In New York, 433,446 emergency claims were filed during the week ending Sept. 26, up from 232,083 the week before. Nationwide, emergency claims climbed to 2,778,007, up from 1,959,953 the previous week.

The program provides an additional 13 weeks of unemployment benefits.

The numbers suggest that many workers who lost their jobs in the early days of the pandemic have been unable to find new jobs. The numbers are rising as many employers convert what originally were temporary furloughs to permanent layoffs.

Airlines, hotels and restaurants have been particularly hard hit, as have retailers and entertainment venues such as movie theaters.

The number of newly unemployed workers also rose, the Labor Department says.

Initial claims for unemployment insurance in the week ending Oct. 10 climbed by 53,000 to 898,000 from 845,000, a figure that was revised upward by 5,000, from the week before. It was the highest figure since late August.

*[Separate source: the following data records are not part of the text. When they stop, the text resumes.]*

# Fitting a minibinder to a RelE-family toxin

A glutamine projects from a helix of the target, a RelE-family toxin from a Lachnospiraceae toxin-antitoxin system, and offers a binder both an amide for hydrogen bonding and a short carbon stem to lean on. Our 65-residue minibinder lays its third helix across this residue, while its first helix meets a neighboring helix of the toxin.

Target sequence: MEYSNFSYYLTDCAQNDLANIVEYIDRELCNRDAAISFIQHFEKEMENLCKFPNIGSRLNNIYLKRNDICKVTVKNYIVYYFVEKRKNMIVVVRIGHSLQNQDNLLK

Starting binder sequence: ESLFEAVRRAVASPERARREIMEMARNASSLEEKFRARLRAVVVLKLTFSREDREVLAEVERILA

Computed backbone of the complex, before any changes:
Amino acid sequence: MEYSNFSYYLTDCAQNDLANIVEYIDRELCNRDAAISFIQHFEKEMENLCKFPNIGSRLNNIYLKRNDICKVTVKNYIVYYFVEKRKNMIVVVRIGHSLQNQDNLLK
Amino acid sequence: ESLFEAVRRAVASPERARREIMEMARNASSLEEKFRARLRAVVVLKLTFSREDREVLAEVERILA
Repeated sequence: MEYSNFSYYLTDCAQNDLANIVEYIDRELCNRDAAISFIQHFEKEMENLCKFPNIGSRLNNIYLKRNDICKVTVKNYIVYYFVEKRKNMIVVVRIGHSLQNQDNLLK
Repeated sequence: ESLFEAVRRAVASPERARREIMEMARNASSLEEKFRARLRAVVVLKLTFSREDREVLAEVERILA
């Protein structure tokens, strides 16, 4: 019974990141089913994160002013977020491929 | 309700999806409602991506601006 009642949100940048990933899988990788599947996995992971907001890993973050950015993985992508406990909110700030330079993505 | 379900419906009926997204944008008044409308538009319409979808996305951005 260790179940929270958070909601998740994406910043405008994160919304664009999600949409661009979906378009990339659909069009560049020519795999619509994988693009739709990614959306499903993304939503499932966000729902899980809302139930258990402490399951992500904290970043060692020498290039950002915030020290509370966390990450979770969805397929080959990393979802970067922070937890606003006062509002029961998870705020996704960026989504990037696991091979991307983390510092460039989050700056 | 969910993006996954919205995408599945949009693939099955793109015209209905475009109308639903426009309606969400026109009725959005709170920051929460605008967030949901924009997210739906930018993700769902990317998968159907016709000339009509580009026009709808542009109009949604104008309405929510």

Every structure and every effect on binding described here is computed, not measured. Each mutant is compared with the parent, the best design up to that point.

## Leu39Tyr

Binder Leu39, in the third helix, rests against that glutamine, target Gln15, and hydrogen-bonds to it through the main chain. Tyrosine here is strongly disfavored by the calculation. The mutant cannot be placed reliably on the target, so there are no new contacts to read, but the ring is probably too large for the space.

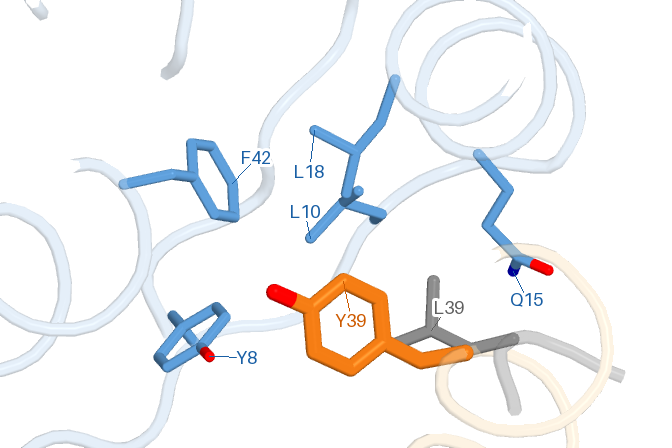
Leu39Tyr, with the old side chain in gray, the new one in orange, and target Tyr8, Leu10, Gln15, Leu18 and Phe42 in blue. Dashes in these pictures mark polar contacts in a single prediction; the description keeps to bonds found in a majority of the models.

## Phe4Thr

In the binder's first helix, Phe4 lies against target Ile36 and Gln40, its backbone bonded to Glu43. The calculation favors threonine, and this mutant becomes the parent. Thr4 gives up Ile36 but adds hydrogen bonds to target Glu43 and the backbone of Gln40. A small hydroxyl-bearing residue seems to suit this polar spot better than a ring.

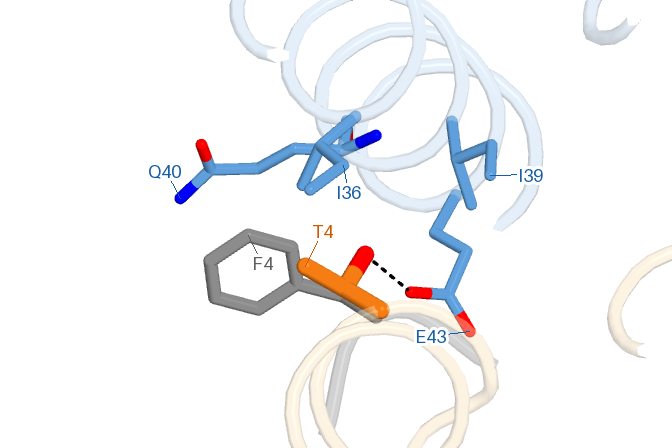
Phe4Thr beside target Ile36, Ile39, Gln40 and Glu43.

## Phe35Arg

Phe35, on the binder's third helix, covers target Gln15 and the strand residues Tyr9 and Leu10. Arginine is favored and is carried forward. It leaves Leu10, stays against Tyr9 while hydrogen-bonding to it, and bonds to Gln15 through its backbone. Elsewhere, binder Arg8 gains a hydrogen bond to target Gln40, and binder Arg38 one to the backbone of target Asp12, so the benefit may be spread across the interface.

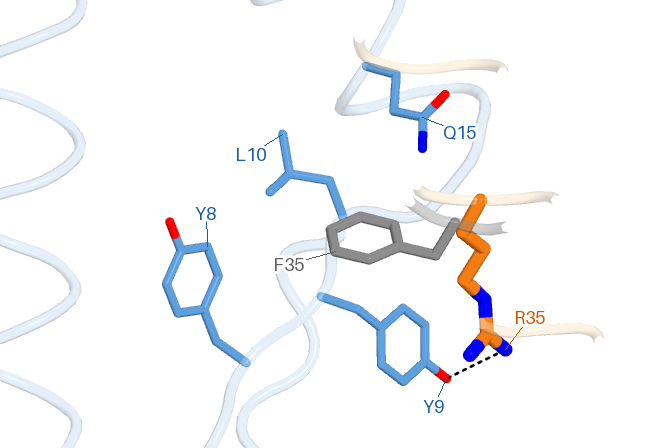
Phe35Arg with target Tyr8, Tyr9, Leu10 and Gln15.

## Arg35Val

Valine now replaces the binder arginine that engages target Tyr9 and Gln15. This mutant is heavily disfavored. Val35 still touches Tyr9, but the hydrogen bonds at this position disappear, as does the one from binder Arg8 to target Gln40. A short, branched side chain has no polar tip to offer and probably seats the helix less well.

In New York, 68,670 claims were filed by newly jobless workers, an increase of 4,514 from the previous week.

But New York saw a decline in the number of workers filing for Pandemic Unemployment Assistance, which covers gig workers, the self-employed, and others not covered by traditional unemployment benefits. Claims fell to 28,859 from 30,489 the week before.

Covid-19 continues as a threat to economic recovery, with cases once again on the increase. Borders remain closed, quarantine restrictions have crippled travel, and many people continue to work from home.

Congressional leaders haven’t been able to agree on a new stimulus program that would provide additional relief during the pandemic.

Also, the Federal Reserve Bank of New York reported that business activity continued to expand in October, but at a slower pace than in September. The Empire State Manufacturing Survey also found small increases in employment, and an average work week that was “substantially longer” than in September.

Longer term, firms were somewhat less optimistic than they had been a month earlier, the Fed survey also found.

Meanwhile, retailers and shippers continue to prepare for the upcoming holiday season, although many of the retail jobs are actually in logistics. Walmart, for example, said it would hire 20,000 seasonal workers to help pack and ship customers’ purchases.